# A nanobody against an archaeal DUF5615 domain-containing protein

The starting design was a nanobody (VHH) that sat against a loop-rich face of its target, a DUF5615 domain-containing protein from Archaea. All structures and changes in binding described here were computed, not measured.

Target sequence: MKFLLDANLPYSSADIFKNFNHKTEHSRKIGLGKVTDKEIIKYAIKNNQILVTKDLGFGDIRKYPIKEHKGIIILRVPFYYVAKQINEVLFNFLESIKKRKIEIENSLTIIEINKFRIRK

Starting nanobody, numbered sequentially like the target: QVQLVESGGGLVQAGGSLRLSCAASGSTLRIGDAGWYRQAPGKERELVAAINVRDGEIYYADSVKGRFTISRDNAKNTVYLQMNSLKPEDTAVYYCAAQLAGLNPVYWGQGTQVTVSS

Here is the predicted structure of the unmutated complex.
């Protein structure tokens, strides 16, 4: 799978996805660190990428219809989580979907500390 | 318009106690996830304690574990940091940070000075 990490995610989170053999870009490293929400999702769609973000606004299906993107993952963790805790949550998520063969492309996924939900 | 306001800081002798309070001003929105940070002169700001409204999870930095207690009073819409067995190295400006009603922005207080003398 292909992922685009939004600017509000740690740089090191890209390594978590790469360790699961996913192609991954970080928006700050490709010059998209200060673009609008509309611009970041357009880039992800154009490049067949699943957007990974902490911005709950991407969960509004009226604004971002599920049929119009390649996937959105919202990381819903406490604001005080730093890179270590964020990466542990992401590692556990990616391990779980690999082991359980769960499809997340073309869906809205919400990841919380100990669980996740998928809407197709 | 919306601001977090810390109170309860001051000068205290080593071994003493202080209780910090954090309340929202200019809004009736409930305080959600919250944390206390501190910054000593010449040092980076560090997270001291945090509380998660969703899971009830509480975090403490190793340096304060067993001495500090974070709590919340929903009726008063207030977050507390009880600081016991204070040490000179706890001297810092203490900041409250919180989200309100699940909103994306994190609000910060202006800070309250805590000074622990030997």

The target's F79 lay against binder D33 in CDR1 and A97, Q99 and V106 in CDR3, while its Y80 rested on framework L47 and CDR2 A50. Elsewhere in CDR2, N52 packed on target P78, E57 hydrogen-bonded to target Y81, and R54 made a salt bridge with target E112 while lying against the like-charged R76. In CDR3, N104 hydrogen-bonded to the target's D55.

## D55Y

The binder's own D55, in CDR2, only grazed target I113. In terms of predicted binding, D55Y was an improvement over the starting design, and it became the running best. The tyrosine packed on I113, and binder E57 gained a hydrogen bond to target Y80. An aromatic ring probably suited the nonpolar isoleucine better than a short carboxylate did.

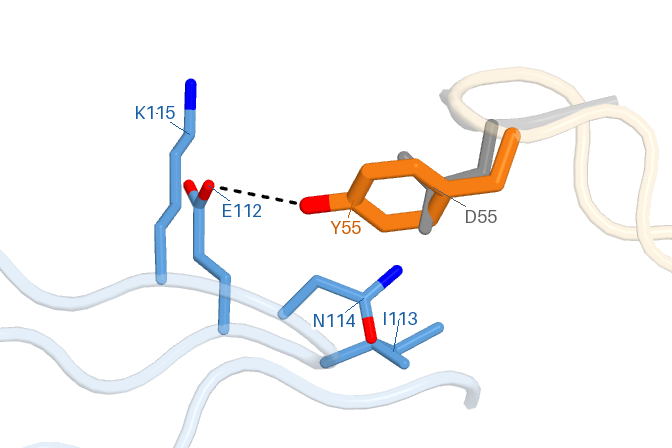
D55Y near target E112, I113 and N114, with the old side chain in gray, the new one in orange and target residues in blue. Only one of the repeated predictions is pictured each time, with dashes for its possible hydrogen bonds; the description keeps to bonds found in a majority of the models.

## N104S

◆ **Problem description**
Copy every single line of the material above that holds "domain".

◆ **Answer to the problem**
# A nanobody against an archaeal DUF5615 domain-containing protein
The starting design was a nanobody (VHH) that sat against a loop-rich face of its target, a DUF5615 domain-containing protein from Archaea. All structures and changes in binding described here were computed, not measured.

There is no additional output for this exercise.